- [Exercise prompt]: Give the number of lines in the records below that include the word "dashes", and add nothing to it.
----
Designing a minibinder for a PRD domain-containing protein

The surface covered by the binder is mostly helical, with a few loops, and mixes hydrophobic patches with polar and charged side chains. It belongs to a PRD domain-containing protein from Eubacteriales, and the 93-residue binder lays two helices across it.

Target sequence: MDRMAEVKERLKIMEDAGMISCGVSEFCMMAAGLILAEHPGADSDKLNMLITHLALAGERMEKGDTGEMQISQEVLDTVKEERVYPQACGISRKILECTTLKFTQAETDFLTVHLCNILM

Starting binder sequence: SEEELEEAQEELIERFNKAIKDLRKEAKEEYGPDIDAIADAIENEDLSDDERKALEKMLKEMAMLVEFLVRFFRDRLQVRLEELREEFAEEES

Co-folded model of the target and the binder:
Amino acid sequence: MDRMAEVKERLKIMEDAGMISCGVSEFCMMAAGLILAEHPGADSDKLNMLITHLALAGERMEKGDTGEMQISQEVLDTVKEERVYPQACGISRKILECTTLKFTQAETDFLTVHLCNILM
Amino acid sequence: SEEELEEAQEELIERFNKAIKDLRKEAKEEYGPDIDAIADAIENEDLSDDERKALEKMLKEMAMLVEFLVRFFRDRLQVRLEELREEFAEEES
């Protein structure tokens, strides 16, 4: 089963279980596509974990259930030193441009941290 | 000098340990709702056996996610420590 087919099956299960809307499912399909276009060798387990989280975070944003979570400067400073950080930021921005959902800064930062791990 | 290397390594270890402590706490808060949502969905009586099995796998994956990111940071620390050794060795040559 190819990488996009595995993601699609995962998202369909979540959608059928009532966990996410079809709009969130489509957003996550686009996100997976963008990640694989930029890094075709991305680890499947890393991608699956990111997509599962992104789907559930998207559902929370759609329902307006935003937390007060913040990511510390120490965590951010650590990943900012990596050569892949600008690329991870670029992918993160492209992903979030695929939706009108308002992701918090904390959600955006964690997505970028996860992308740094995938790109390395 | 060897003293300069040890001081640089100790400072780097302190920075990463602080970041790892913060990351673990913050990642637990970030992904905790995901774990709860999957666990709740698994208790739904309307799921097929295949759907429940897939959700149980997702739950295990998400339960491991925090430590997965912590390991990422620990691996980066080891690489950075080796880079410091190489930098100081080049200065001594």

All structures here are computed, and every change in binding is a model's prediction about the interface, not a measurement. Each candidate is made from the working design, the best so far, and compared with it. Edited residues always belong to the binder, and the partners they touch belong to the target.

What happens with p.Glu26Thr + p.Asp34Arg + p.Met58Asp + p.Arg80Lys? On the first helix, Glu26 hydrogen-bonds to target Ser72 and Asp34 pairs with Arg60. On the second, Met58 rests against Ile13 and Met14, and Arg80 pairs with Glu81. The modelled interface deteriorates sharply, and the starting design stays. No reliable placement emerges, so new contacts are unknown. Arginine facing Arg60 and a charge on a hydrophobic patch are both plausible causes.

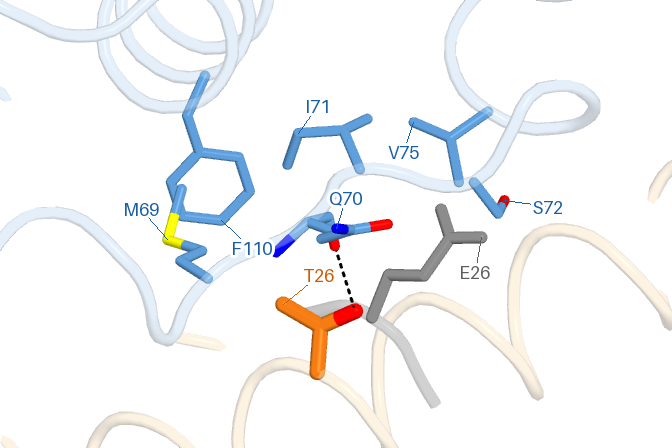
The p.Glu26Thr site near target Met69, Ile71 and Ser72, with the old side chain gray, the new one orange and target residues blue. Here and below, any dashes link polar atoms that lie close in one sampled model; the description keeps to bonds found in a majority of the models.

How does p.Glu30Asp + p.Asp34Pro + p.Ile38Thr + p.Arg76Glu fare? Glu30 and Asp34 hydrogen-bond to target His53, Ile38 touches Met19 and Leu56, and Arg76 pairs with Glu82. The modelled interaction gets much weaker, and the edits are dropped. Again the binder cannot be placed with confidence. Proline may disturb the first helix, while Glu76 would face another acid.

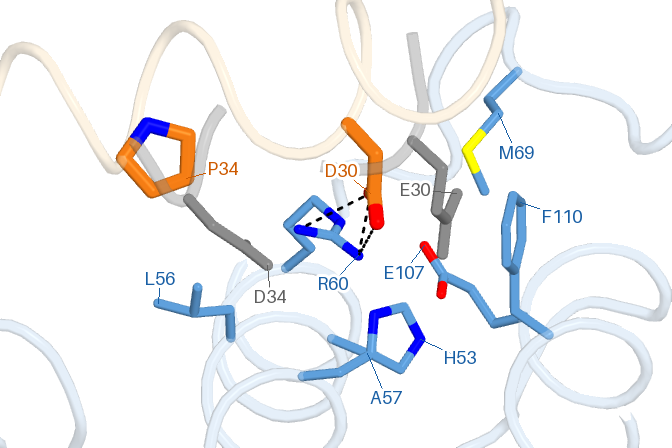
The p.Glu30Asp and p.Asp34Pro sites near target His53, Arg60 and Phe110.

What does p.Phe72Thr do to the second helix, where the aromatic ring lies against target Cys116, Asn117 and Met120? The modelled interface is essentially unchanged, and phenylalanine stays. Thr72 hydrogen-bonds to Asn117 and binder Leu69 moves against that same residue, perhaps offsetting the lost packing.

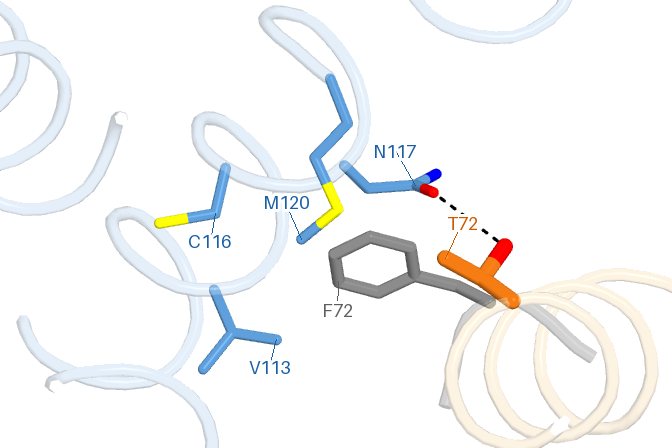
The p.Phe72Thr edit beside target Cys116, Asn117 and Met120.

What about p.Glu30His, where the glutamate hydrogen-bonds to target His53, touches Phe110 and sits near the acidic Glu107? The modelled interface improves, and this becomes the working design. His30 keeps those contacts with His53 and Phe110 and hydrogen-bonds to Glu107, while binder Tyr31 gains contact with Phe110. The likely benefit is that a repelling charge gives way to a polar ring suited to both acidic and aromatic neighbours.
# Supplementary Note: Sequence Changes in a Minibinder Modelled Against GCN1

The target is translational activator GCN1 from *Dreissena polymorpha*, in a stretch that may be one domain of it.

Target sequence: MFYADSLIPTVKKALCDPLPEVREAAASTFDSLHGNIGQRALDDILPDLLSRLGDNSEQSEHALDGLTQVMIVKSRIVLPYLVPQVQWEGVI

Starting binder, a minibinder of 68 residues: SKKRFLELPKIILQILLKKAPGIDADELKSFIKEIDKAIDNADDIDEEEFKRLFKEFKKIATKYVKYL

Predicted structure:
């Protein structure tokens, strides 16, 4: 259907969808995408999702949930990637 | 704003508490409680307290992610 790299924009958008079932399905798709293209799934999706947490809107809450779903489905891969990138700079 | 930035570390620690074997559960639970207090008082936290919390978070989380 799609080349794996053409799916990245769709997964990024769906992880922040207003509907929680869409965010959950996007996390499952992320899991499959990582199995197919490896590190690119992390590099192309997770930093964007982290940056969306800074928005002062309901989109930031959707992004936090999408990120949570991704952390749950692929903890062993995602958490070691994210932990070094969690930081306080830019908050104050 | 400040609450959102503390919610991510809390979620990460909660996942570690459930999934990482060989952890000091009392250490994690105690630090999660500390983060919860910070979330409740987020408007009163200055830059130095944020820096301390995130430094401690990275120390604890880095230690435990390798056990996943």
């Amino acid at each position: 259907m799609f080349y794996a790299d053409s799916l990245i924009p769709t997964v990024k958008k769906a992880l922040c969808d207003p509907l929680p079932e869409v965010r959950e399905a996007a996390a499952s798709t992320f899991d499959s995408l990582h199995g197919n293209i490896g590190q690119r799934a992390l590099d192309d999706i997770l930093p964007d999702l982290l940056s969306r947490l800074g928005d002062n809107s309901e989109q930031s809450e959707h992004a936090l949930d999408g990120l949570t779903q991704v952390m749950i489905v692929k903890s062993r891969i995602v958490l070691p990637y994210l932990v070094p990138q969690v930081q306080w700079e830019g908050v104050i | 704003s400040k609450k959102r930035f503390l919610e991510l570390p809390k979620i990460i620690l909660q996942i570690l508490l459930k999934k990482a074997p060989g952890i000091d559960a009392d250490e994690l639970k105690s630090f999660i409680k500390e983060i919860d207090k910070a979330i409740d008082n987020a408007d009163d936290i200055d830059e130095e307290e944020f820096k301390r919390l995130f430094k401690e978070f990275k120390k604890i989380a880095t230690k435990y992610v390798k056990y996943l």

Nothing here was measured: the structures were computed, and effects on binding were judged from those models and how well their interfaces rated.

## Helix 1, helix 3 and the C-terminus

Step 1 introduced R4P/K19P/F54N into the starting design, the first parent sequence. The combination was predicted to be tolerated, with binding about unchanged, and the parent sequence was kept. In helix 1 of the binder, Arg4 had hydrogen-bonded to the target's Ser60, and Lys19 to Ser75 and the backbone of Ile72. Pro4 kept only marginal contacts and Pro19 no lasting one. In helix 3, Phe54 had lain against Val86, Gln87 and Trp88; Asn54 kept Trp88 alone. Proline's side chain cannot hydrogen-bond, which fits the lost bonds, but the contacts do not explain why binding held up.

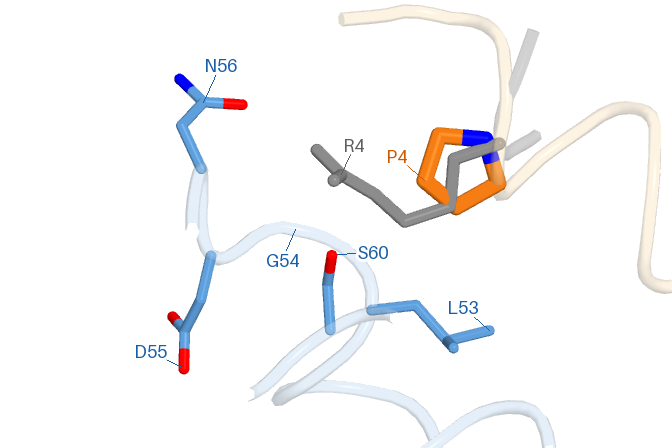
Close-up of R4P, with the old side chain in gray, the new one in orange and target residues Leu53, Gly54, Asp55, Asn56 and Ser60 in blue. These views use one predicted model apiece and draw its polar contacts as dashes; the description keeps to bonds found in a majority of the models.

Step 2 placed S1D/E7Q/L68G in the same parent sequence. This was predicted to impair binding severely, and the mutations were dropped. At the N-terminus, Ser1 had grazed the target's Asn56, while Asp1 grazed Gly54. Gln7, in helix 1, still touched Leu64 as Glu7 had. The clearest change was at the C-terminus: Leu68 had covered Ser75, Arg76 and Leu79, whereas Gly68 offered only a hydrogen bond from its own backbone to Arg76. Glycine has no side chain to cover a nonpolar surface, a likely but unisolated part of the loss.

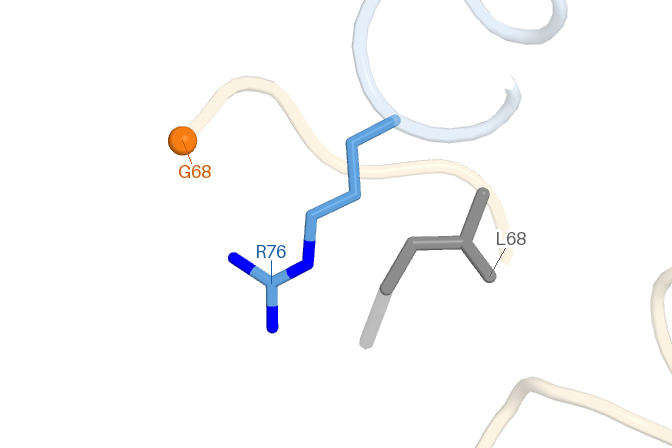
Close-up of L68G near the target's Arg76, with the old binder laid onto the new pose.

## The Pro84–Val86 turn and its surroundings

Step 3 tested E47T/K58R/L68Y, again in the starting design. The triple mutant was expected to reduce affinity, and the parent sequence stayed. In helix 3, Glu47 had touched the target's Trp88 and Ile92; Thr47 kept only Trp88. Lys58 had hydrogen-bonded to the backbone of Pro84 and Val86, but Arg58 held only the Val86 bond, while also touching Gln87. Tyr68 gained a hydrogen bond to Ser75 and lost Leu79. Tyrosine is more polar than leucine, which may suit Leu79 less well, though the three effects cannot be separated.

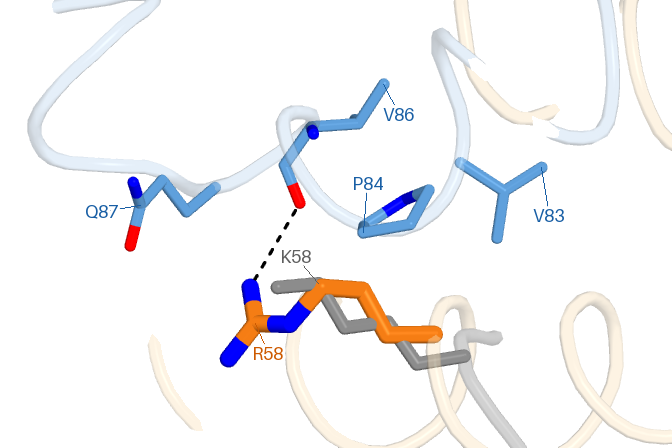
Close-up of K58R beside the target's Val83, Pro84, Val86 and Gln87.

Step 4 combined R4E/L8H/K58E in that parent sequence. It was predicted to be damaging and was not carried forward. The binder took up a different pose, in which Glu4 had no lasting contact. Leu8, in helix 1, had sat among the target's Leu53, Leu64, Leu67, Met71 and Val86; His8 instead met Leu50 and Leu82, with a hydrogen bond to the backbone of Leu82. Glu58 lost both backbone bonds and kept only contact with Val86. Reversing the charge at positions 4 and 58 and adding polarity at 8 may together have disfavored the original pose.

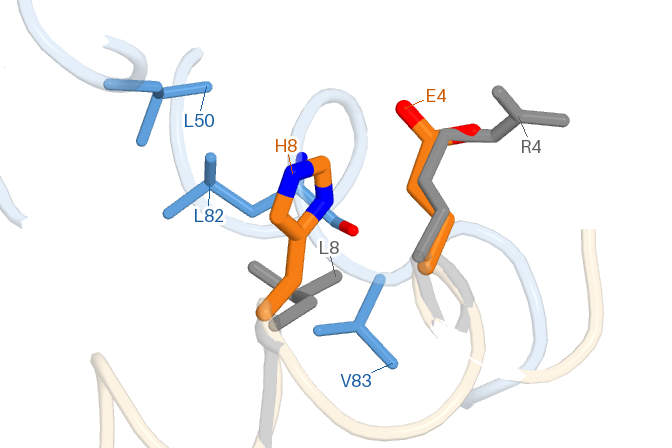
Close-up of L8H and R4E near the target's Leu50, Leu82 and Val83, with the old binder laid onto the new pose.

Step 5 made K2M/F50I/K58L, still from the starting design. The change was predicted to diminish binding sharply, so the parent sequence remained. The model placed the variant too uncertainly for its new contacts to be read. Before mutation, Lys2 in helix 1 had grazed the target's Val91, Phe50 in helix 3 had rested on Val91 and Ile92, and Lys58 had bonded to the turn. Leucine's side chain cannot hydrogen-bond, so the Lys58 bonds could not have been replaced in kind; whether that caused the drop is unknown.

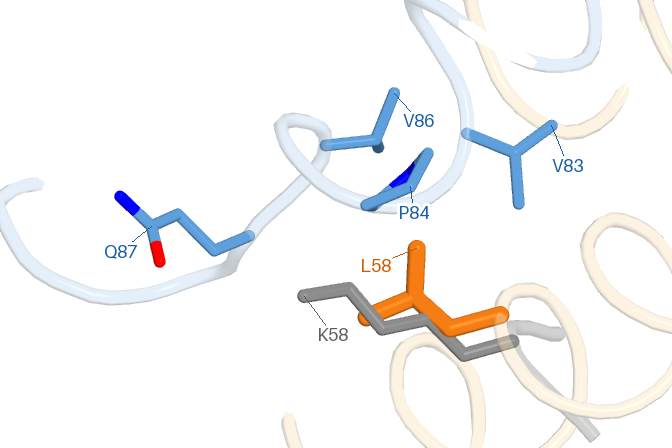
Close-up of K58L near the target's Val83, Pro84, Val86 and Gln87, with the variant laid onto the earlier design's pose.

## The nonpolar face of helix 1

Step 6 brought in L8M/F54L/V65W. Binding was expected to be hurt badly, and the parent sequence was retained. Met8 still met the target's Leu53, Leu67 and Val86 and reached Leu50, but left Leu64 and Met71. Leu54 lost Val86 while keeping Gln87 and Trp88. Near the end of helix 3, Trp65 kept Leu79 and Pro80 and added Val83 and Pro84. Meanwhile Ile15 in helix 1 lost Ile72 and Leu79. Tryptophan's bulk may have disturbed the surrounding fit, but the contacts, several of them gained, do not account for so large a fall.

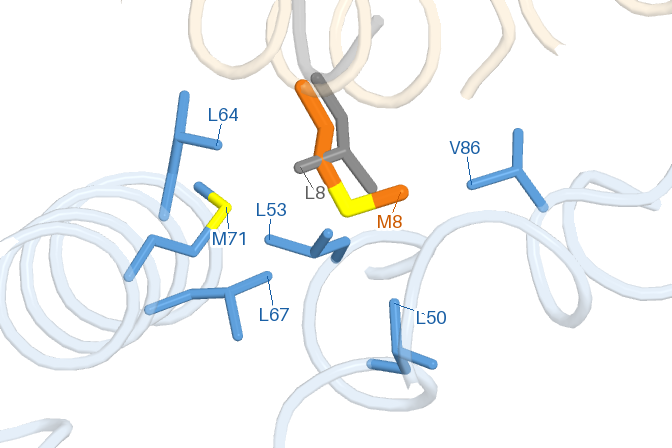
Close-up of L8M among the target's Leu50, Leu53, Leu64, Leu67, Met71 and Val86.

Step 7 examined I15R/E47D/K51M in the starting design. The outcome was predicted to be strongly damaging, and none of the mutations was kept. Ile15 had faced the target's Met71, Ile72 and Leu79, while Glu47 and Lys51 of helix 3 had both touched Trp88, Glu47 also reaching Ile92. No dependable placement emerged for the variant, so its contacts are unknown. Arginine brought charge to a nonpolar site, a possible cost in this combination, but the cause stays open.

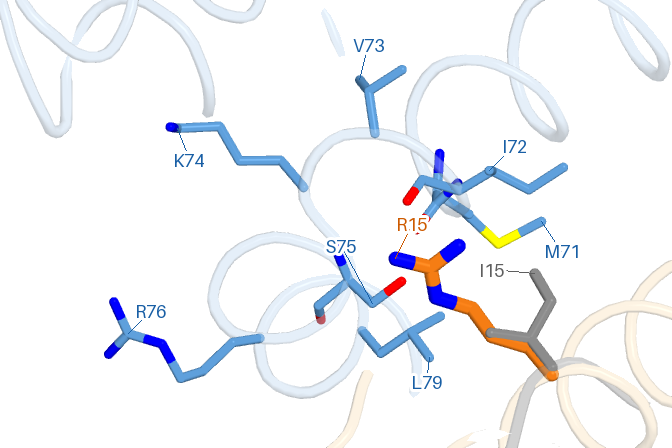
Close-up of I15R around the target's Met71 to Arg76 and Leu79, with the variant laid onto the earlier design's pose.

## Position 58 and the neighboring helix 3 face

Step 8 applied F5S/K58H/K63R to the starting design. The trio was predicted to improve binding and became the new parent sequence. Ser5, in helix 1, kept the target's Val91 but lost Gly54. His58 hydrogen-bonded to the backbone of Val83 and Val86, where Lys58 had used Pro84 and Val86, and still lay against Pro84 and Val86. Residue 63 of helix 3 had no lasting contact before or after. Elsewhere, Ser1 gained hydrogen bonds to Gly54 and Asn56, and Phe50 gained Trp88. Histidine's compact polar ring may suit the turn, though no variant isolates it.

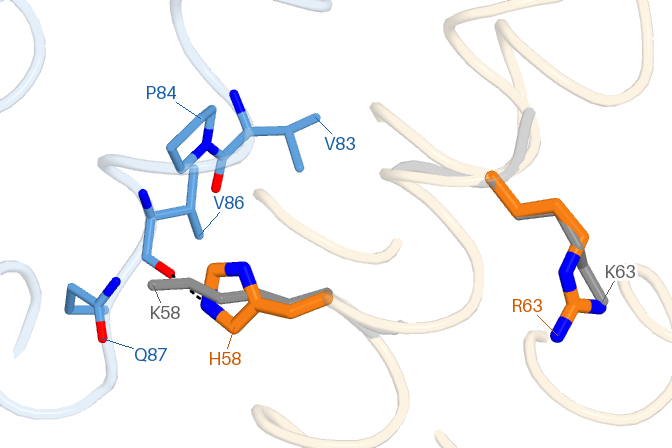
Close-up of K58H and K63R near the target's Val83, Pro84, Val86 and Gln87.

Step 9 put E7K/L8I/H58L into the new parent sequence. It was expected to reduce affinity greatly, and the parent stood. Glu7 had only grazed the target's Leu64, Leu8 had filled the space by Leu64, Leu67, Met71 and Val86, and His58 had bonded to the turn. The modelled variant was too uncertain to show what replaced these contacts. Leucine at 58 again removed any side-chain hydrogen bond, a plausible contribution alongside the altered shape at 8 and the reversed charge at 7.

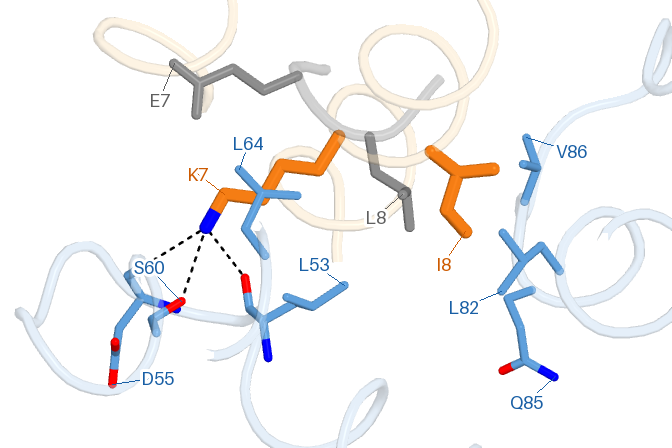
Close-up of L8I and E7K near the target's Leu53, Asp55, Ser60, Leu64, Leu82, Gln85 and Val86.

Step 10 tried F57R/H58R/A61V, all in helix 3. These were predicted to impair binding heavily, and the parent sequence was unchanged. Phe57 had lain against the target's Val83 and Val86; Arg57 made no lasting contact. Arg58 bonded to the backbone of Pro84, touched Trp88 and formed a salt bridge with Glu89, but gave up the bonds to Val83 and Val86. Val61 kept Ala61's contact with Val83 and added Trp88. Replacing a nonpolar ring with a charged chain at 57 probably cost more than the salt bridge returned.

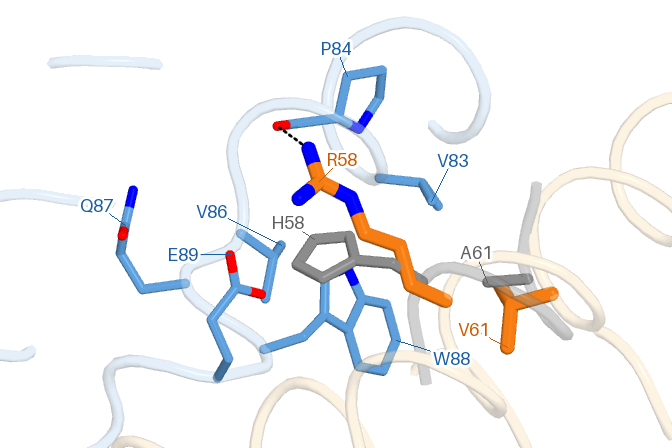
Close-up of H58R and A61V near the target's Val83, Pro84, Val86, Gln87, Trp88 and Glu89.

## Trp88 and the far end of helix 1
----
- [Expected answer]: 2